第22章 全是他

  第22章 全是他


  傅危的話,本意是安慰,可落在季菀耳中卻是另外一番風景。


  「你已經將我牢牢掌控,還不滿意?」


  「我答應生下他,難道還不夠?」


  季菀眼中含淚,無聲的垂向自己的肚子。


  「你!」傅危手收緊,難以想象季菀的舉動。


  他深吸一口氣,念在季東海剛離世,他知道季菀此刻傷心欲絕,便也不計較,只是壓低聲音道:「你別不知好歹。」


  季菀冷呵一聲。


  「養好身體。」


  「我覺得你父親應該不希望看到你這副樣子。」


  傅危鬆開手,任由季菀的身體順勢滑落在地上。


  三天後。


  雲墓。


  邁巴赫停在墓園門口,季菀盯著墓碑上的名字和照片出神。


  這裡是江城最頂尖的私人墓園,只有最有權勢的家族,才能在此安葬,要不是傅危,季菀恐怕連大門都進不得,更別提將父親安葬在這裡。


  季菀冷靜了不少。


  「謝謝。」


  即便傅危對她百般折磨,但至少還能替父親死後在風水寶地入土為安。


  於情於理,她都該道聲謝。


  傅危眉頭遲遲沒有舒展,眸光一直落在季菀身上,看不清所想。


  「今天的天氣,還真是陰沉。」


  好像就連老天都在哭訴一般,壓抑得讓人難受。


  一下車,濛濛細雨,還夾雜著一股淡淡的青草味道。


  季菀一身黑色的連衣裙,戴著一頂烏黑色的紗帽。

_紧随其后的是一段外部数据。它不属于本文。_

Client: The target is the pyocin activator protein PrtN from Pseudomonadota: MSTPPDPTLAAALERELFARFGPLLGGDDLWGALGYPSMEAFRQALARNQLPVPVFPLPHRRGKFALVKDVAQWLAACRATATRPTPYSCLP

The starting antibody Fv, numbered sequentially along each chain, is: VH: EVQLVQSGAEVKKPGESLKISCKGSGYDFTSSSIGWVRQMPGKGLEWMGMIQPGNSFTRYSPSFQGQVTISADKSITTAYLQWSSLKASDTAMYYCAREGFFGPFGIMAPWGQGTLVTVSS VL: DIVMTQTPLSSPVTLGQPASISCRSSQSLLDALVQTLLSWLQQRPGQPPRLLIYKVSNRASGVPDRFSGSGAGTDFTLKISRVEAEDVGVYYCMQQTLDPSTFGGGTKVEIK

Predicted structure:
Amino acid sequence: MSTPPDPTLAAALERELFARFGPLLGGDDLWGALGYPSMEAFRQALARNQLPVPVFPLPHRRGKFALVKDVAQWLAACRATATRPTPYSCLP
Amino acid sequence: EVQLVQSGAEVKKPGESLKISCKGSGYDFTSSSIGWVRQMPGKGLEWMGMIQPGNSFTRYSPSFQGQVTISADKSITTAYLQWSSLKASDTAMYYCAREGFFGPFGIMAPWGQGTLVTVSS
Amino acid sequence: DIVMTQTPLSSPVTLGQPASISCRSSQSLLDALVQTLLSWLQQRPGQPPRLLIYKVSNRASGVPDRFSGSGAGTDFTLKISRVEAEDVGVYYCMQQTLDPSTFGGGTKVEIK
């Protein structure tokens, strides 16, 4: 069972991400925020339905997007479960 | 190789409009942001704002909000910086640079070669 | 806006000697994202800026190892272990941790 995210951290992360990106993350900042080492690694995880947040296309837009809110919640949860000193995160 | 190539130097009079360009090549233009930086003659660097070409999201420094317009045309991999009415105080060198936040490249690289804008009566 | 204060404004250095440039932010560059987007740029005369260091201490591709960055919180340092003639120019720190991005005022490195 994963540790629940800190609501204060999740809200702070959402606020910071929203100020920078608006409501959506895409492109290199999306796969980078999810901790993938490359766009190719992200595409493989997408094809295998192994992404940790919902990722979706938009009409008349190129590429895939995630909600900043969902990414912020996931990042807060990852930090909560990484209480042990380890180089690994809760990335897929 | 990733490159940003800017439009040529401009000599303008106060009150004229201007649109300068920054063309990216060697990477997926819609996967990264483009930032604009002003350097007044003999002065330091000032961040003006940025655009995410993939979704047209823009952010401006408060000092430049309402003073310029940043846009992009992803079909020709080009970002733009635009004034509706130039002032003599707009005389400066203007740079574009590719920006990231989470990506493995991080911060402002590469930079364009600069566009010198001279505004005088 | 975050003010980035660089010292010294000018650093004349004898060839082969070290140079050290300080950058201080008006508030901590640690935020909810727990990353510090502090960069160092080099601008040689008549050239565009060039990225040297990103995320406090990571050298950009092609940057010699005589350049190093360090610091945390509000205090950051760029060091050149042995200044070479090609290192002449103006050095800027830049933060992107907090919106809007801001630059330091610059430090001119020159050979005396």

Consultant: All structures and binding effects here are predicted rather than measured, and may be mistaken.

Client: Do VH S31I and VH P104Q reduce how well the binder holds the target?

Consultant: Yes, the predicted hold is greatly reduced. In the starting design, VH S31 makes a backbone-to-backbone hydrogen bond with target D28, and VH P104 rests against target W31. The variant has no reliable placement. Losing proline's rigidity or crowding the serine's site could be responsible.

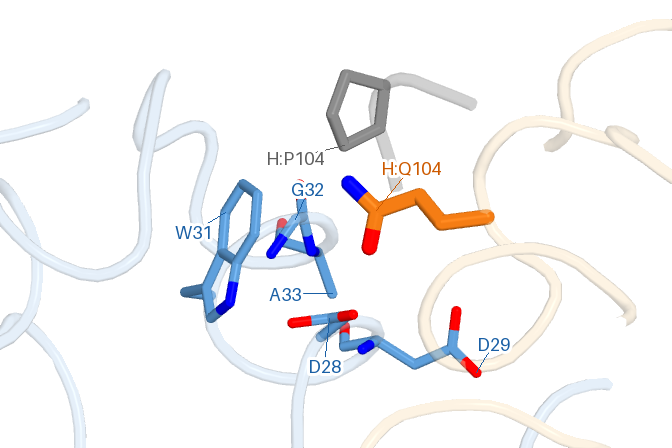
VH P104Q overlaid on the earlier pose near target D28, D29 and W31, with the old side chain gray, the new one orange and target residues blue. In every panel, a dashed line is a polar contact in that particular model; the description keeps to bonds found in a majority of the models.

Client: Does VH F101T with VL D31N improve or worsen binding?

即便這樣,依舊擋不住她渾身上下悲涼的氣息。


  傅危一身高定黑西裝,整個人的氣場亦是沉重。


  季東海安詳地躺在楠木棺材里,容貌被入殮化妝師修復,保留了最後的體面。


  季菀走到季東海身旁,手輕輕地落在他臉上,周圍一切靜謐得可怕。


  「爸,你只是睡著了,對嗎?」


  話音剛落,多日來的悲戚忍不住爆發。


  季菀的淚水湧出,轉而啜泣,最終嚎啕大哭。


  「爸,你醒來啊,看看我,好不好?」


  傅危一把將她從地上扯起,大掌漸漸收緊。


  「你父親已經走了!」


  一陣風拂過,刺破了她幻想的泡沫。


  這一切,是真實存在的!


  季菀眼前一黑,暈了過去。


  再度醒來,周圍是刺鼻的消毒水味道,眼前懸挂著輸液瓶。


  父親走了,偌大的世界,獨剩下她一個人。


  似是記起了什麼,季菀的手摸向了肚子。


  她纖細的身板已經開始顯懷了,腹部的隆起愈發明顯。


  這個孩子與她一體了幾個月,她也早就習慣了他的存在。


  季菀曾經無數次痛恨他的存在,如今卻感到一絲慶幸。


  在這個世界上,還有一個與她有著相同血脈的存在生命。


  正當她走神之際,一個人影偷溜著進來。


  季菀下意識看去,映入眼前是一張熟悉的臉,「澈安?」


  她強撐著虛弱的身體爬起來。


  「慢點慢點!」


  程澈安見狀,急忙跑到季菀身邊,扶穩她的身體。


  「你怎麼會在這裡?」


  男人溫柔的拿起枕頭擱置在季菀身後,「你在伯父的追悼會上暈了過去,我放心不下,就一直跟著救護車過來。」


  接著,程澈安又仔細的替季菀調好病床靠背的高度,嘴上不忘解釋。


  「傅危的人剛剛離開,我就趁機跑進來看你。」


  「伯父的事情,你務必節哀。現在感覺怎麼樣了?身體還好嗎?」 程澈安的手搭在季菀手背,傳來一陣溫暖。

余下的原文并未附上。